I don’t often have fast food but on a whim I recently popped into an A&W near my campus. Waiting for my order, I noticed a wall decoration with the familiar company logo. Beneath the large letters, were the names Allen & Wright. There’s a phenomenon that was popular on social media recently that begins a discovery of something obvious with the phrase: “I was today year’s old when I discovered…” that A & W stood for the names of its founders.
Other “discoveries” people have made late in life include realizing the division sign (÷) is just a fraction sign with both the denominator and the numerator left blank. Or that a turtle isn’t inside its shell — it actually is its shell. As a specialist in the gothic, I was stunned to discover Grant Wood’s famous American Gothic painting Wood features a father and daughter, not a husband and wife. The story may be even more complex. Rumour has it the model, embarrassed at being mistaken for the wife of a man twice her age, went overboard reassuring everyone it was a father and daughter. The painter never corrected her nor confirmed her version.
Other discoveries: There’s a bear in the mountain face of a Toblerone chocolate bar. The hole in a pasta serving spoon represents the recommended single serving size. The word “footage” comes from film being measured in feet. The first episode of a television show is a “pilot” because it’s the first time it’s “on air.” You say “break a leg” to an auditioning actor in hope they end up in a cast. Hold your horses is a pun telling you to be stable. We are surrounded by things that are as plain as the nose on our faces but we never see, or perversely misapprehend, them.

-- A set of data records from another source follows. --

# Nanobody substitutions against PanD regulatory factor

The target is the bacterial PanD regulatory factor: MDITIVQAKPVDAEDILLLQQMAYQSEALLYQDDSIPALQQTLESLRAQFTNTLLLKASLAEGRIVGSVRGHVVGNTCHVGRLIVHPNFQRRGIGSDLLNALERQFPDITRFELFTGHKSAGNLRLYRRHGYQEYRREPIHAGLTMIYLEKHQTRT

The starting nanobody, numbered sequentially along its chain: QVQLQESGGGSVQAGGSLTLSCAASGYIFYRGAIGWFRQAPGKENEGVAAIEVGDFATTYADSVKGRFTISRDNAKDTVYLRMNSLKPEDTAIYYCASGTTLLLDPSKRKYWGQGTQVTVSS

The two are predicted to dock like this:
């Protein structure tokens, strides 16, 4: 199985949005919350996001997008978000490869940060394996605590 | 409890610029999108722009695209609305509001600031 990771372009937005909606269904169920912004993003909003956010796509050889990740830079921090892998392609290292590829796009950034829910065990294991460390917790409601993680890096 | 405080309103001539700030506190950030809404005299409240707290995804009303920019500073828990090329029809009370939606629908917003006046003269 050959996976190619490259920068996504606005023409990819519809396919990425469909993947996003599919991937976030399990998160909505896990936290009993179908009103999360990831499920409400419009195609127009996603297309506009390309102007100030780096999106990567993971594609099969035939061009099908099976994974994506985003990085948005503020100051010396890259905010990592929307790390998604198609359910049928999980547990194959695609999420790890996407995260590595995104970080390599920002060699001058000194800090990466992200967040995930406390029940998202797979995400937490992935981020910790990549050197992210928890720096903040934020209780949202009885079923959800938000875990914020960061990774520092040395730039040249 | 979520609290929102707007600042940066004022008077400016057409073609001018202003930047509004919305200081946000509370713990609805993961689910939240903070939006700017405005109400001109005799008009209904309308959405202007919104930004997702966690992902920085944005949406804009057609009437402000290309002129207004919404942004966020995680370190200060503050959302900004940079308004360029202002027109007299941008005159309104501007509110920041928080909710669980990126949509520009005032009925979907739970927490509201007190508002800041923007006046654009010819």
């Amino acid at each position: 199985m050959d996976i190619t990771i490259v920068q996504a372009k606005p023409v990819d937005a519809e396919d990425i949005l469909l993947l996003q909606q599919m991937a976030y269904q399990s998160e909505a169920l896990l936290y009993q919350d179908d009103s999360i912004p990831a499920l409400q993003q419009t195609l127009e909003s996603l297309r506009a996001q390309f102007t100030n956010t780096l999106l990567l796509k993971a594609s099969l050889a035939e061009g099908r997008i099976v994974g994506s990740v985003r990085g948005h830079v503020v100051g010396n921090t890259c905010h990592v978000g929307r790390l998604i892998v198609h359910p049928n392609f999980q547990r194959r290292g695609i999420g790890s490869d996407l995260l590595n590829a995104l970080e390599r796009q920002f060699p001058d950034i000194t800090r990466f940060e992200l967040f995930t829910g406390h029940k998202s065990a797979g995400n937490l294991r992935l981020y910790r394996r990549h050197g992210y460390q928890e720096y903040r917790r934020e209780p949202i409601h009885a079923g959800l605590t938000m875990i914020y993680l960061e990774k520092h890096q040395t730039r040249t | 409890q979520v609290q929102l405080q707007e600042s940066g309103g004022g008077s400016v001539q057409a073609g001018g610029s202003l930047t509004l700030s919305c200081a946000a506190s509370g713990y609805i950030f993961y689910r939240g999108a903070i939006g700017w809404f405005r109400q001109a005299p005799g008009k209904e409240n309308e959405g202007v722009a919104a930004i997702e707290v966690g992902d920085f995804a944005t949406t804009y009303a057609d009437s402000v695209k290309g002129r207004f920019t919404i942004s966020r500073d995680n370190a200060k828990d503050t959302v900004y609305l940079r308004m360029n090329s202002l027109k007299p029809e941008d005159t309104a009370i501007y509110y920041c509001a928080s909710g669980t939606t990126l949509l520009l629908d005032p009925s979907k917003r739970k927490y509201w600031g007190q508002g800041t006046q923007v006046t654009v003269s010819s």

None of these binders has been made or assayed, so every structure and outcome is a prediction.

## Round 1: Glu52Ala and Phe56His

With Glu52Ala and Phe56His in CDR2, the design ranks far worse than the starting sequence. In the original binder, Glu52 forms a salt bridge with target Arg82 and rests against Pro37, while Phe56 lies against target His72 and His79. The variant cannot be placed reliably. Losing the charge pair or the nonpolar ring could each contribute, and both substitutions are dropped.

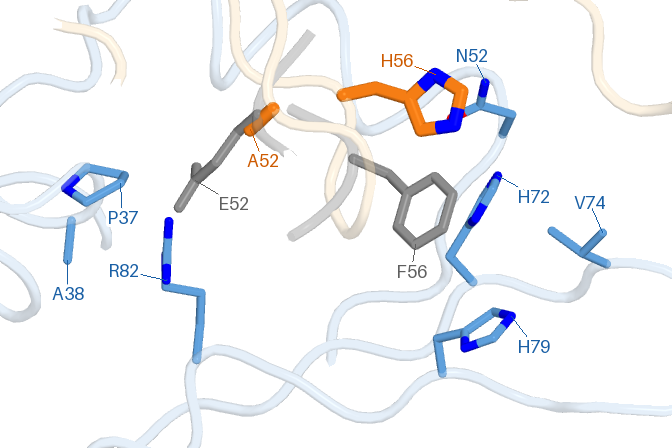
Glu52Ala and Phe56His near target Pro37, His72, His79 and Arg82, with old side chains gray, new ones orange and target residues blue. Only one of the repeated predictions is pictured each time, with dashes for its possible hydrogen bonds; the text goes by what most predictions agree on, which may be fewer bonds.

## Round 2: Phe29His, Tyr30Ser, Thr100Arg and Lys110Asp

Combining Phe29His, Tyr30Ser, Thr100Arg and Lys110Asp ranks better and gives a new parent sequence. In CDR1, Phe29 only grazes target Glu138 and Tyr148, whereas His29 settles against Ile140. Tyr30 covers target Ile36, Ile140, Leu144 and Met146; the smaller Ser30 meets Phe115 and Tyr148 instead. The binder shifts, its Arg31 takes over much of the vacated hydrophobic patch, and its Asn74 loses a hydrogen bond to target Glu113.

I was easily in my late teens before I realized Canadian and American Thanksgiving are on different dates. Researching the origins of the event, I was stunned to read Martin Frobisher first celebrated Thanksgiving in 1578 on Baffin Island. It was not a celebration of a successful harvest, but sheer relief for successfully crossing the Atlantic into what would become Canada. Thanksgiving is also more popularly understood as the celebration of American Pilgrims in 1621, which has often been presented as a romanticized celebration of community between Indigenous people and settlers.
Thanksgiving isn’t a holy day of obligation but was always a part of parish life. Then I moved to Australia and a bunch of holidays shifted. Father’s Day was in September not June. Christmas was celebrated in July, a tradition that arose so Aussies could have a hot roast dinner in the cooler winter months. Most surprisingly, Thanksgiving wasn’t really observed. I remember my bemusement as the Australian news service tried making sense of an American tradition: the presidential pardoning of a turkey.
And I was today year’s old when I learned that there were reams of documents debating the validity of a papal indult granting permission to eat meat. I had always thought that an indult — or a permission to do something Church law normally prohibits — had been given by Pope Pius XII in 1958 that allowed American Catholics to eat leftover turkey on the Friday after Thanksgiving. It turns out this is disputed. Some say it was actually Pope John Paul XXIII who issued the decree, others that the indult was permanent, not temporary. Still others insist it is all a myth and no such order was ever given by anyone. To be safe, I have generally observed the no-meat rule.
I say generally because, looking back at my time in Australia, I recall bemoaning the absence of Thanksgiving and turkey to my parish priest who had spent years in North America. He nodded kindly and said, “Everyone’s got it wrong any way.” His punchline? “Every day is Thanksgiving. That’s what the Eucharist is for. It’s the Greek word for thanksgiving. There is, after all, no greater meal.”
As we walked together toward the church I asked, “So can we have a turkey meal anyway?” He looked at me with something not far from pity. “Not today you can’t. It’s no-meat Friday, and No Thanksgiving Australia!”
Dr. Gerry Turcotte is President and Vice-Chancellor at St. Mark’s and Corpus Christi College.